Credit:  Bruce Sinclair, Reporter | Western Telegraph | www.westerntelegraph.co.uk ~~

A High Court attempt to obtain a judicial review to overturn a planning inspector’s decision to uphold a refusal for five 328 foot high wind turbines on land next to the Valero Refinery has been dismissed.

On February 4, Planning Inspector Alwyn Nixon dismissed the Appeal by Rhoscrowther Windfarm Ltd against the refusal by Pembrokeshire County Council (PCC) for the 12.5megawatt windfarm on land at Rhoscrowther following the inquiry in autumn 2015.

Pembrokeshire County Council had refused consent for the turbines and associated works in January 2015 on the basis of the impact on the National Park and on the local historic landscape.

The turbines, if granted, would have been the largest rural windfarm constructed in the county.

Following the public inquiry, Rhoscrowther Wind Farm Ltd applied to obtain a Judicial Review of the Inspector’s decision.

At the High Court of Justice Queen’s Bench Division the appeal was refused on April 21 by Mr Justice Coulson, describing it as “an illegitimate attempt to question the Inspector’s findings of fact and to reopen the planning decision”.

Rhoscrowther Wind Farm Ltd stated the proposal, in the enterprise zone area was relevant as it was an energy-related development, and raised issues about the Supplementary Planning Guidance (SPG) issued by Pembrokeshire coast National Park.

It also challenged the public inquiry finding that the turbines would pose ‘substantial harm’ to the setting of the nearby Grade 1 St Decumanus Church.

The Judge said this was unarguable and stated that they were attempting to “go behind the inspector’s findings of fact”.

Chairman of the Pembrokeshire Branch of CPRW Mary Sinclair said: “At every stage the scheme had been opposed by local community councils, the Angle Action Group and CPRW Pembrokeshire Branch; was refused consent by county councillors on the advice of Pembrokeshire County Council planners; was opposed by the adjacent national park; and was then rejected at the public inquiry in autumn 2015.

“CPRW and local residents now hope that they now have some peace from these applicants.
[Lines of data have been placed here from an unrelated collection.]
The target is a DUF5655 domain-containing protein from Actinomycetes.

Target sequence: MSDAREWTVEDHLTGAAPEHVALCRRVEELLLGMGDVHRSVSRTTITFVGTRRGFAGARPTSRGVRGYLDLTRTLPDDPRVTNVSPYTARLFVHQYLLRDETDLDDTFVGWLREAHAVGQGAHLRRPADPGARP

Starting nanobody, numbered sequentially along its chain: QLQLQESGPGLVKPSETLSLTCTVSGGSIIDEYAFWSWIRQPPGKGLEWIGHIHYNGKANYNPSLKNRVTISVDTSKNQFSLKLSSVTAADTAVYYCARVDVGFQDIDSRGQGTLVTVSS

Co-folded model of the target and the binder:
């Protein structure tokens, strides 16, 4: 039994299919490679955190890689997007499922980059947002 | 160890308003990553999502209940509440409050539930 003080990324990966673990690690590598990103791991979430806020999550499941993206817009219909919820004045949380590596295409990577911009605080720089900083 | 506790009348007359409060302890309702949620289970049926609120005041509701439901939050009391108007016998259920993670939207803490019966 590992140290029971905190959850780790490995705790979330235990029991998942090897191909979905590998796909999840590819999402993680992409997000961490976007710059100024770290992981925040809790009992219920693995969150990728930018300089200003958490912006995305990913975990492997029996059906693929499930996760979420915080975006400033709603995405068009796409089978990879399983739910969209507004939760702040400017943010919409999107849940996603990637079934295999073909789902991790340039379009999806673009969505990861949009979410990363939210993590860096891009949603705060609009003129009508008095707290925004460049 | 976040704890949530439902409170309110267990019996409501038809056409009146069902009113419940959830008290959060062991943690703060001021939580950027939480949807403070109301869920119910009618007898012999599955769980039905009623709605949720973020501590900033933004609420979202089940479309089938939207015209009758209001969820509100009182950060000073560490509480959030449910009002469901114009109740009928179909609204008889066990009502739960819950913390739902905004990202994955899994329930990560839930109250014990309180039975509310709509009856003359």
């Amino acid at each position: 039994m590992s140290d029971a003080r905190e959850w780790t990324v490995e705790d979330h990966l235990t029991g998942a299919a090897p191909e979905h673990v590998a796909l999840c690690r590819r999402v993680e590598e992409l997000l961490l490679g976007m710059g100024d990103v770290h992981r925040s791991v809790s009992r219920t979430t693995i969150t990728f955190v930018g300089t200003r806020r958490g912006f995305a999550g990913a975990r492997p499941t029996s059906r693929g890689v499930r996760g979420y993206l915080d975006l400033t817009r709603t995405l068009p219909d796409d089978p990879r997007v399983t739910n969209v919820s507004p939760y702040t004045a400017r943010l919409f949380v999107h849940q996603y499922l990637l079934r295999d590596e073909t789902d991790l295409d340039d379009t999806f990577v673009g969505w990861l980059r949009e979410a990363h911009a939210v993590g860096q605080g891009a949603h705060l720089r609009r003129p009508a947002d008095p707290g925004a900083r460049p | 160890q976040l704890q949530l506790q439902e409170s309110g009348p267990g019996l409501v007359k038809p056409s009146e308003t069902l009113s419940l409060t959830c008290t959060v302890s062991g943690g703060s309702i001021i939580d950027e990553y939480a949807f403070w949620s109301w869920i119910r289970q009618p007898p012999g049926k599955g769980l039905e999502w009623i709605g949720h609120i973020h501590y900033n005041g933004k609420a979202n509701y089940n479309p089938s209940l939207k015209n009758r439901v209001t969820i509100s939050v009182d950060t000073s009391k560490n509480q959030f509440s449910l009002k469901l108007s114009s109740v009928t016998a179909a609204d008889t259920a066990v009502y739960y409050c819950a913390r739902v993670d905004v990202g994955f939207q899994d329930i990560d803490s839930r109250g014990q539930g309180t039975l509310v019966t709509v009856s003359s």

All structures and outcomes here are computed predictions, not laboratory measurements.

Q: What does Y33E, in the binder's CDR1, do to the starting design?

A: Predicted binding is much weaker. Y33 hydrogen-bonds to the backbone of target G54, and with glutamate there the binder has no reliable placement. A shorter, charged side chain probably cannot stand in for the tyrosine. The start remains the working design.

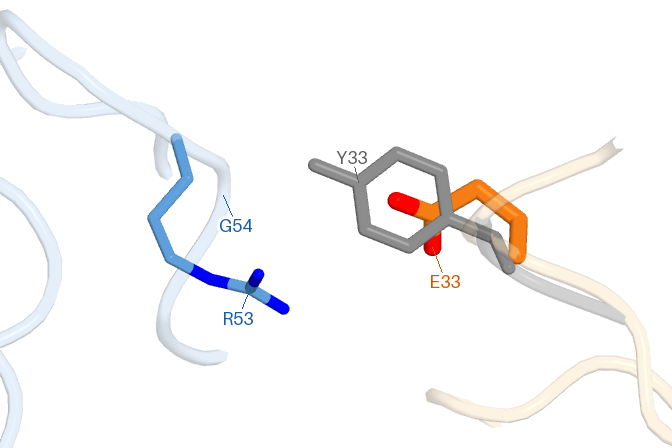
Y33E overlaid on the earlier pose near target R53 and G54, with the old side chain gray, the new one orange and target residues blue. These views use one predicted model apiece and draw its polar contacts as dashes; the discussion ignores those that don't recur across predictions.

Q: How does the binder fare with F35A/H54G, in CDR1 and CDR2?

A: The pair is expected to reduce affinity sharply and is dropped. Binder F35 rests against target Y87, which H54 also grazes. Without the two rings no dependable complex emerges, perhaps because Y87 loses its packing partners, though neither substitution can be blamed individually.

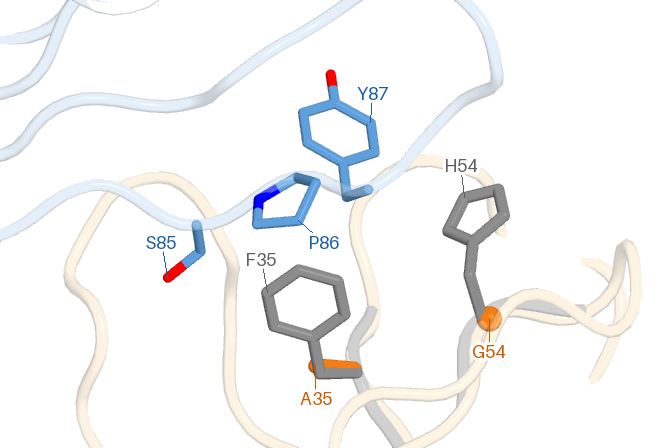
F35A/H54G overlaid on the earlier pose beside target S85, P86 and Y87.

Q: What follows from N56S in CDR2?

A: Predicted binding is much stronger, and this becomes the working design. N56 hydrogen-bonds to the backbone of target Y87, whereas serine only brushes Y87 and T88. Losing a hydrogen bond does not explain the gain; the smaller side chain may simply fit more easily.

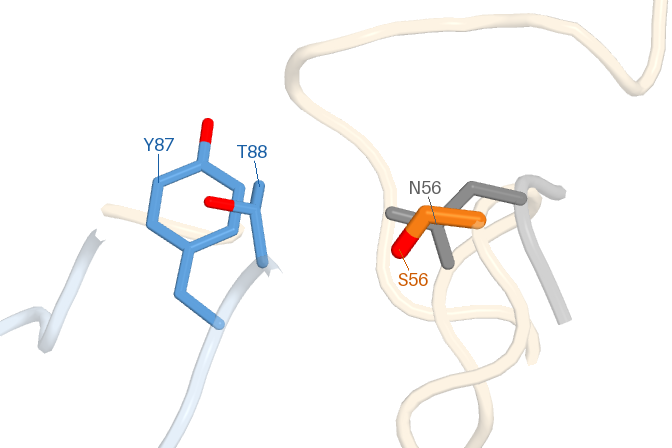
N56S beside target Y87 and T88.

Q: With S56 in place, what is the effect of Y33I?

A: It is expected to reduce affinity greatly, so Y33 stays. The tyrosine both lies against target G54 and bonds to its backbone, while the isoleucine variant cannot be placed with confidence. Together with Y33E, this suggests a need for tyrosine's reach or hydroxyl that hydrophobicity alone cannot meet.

The Angle peninsula already hosts two solar farms, an oil refinery and an LNG-fired power station, as its contribution to the energy port of Milford Haven.”

Source:  Bruce Sinclair, Reporter | Western Telegraph | www.westerntelegraph.co.uk

This article is the work of the source indicated. Any opinions expressed in it are not necessarily those of National Wind Watch.

The copyright of this article resides with the author or publisher indicated. As part of its noncommercial effort to present the environmental, social, scientific, and economic issues of large-scale wind power development to a global audience seeking such information, National Wind Watch endeavors to observe “fair use” as provided for in section 107 of U.S. Copyright Law and similar “fair dealing” provisions of the copyright laws of other nations. Send requests to excerpt, general inquiries, and comments via e-mail.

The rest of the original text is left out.